Every call, every request, continues to strengthen my passion and commitment. Also, having the opportunity to meet with mothers, fathers and family members of those who are missing. My heart goes out to them. I put myself in their place and realize I would never want to feel that pain or loss.

How does being a parent make a difference in what you do at work?

As a single parent, one of my worst fears would be to have my child missing. I think the first time it truly hit me was during CEO training at NCMEC years ago. It was the first time I met Colleen Nick and heard her story. At the time, my daughter was the same age as when Morgan went missing. I couldn’t control the tears as Colleen relived her worst day. I imagined myself in that same desperation, loss and pain. I could truly feel the tightening in my chest. That was the day I dedicated my career to helping prevent these calls from happening. I have focused on training and prevention.

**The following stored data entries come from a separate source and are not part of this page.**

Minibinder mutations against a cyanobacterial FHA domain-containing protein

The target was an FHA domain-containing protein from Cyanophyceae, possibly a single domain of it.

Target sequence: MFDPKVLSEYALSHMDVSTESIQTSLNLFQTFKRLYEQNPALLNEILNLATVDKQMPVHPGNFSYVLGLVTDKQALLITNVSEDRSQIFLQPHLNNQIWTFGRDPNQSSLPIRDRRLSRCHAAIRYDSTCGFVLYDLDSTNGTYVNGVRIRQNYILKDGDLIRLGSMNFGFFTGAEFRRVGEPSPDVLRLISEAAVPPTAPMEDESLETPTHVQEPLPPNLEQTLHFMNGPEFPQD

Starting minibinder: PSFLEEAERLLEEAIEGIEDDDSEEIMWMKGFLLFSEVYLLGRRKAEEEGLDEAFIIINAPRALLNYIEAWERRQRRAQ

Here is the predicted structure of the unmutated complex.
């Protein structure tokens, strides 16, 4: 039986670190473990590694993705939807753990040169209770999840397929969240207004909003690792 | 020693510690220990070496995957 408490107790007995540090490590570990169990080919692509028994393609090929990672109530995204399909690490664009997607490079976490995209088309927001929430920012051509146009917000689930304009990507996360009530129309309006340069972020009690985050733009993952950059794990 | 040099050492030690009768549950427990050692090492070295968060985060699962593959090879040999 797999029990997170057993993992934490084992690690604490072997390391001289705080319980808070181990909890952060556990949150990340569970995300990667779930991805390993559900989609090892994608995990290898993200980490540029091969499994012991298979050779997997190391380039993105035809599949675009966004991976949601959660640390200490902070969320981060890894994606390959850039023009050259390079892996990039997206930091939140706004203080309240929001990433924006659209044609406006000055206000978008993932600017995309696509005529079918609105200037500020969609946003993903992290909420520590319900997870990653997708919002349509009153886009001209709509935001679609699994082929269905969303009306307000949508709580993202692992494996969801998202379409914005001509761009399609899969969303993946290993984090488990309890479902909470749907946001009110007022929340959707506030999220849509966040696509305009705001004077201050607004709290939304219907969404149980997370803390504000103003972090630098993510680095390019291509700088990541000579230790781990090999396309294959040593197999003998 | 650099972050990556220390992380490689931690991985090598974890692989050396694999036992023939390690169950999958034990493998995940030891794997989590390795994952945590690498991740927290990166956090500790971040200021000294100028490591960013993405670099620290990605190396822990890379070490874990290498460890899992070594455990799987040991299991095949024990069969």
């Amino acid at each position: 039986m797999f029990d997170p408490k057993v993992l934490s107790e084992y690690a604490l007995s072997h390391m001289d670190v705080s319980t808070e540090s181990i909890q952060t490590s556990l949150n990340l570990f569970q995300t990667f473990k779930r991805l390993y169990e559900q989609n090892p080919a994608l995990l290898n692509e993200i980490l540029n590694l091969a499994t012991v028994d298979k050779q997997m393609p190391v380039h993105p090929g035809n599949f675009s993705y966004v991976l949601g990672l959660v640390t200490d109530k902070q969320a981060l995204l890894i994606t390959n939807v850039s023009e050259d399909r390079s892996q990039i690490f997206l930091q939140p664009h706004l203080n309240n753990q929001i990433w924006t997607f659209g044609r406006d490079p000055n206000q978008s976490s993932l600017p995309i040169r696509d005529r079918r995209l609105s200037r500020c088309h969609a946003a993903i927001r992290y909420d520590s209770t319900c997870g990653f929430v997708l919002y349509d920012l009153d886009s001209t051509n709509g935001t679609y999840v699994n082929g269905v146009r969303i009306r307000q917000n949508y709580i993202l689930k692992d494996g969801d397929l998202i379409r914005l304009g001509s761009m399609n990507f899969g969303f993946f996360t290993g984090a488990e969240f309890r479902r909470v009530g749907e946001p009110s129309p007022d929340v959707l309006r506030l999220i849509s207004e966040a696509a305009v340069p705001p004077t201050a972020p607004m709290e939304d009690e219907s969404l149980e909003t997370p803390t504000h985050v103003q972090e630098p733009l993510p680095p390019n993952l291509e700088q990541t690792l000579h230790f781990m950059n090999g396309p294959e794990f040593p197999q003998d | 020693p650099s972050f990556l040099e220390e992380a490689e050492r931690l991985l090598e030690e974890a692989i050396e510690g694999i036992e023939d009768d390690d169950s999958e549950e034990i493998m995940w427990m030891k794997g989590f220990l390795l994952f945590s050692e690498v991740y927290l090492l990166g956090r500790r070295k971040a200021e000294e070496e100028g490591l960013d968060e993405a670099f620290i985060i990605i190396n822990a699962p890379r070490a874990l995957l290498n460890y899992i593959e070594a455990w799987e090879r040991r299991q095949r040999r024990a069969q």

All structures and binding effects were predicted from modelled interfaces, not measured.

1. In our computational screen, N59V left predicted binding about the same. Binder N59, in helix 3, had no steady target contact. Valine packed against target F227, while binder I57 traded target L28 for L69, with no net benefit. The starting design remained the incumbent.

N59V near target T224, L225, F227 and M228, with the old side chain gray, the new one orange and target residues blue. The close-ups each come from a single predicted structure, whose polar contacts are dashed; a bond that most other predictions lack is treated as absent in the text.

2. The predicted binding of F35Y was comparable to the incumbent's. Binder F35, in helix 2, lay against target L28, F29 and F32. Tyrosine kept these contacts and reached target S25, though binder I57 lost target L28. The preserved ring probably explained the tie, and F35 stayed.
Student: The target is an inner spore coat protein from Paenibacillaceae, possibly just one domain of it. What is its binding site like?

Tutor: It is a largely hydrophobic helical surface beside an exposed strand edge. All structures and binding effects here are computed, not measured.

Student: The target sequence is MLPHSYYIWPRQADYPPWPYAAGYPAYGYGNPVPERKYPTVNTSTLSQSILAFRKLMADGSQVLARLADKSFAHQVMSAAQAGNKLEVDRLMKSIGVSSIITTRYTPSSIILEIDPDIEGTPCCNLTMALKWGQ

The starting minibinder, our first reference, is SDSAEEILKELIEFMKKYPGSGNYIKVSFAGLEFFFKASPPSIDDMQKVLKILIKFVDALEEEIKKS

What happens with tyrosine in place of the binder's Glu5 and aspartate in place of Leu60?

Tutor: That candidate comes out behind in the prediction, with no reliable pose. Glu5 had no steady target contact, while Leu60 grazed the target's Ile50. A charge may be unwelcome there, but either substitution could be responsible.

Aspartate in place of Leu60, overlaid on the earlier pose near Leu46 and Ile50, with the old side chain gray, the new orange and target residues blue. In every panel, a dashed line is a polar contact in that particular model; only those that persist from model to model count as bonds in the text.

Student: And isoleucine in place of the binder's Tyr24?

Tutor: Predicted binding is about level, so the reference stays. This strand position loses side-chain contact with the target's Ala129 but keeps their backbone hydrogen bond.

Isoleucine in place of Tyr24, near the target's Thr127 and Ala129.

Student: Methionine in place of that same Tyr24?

I help the local agencies get the standard operating procedures in place and practice them before the actual call. I provide best practices, resources and training and I’m there for the agencies at any time.

What would you like to see happen with your AMBER Alert program and other programs in the future?

I would like to see our program grow. We have very little staff to handle the entire state. If we had additional staff members, we could provide community outreach to get information out to the parents and children. We would have enough time to offer more case analysis, make sure every missing person case has everything needed like fingerprints, DNA, dental, photos, investigator notes, etc. We could offer more training to the local agencies. My next goal is to have a multi-jurisdictional CART team in all six regions of Idaho.

How has training helped you in AMBER Alert cases?   

You can’t ever stop training or practicing. No one call is the same. No one situation is like the other and no one circumstance will have the same outcome.

What advice would you give to other AMBER Alert partners?

If you are not working closely with your missing person clearinghouse partner, then you need to start doing it. This should be a great partnership that works hand in hand. Also, get to know the AMBER Alert Coordinators in other states. Go to an out-of-state training or conference and network. Eventually you will need them to issue an AMBER Alert in their state for your missing child. Finally, don’t stop growing, learning and studying these cases. Any information and tools you pick up now will help you in that next call.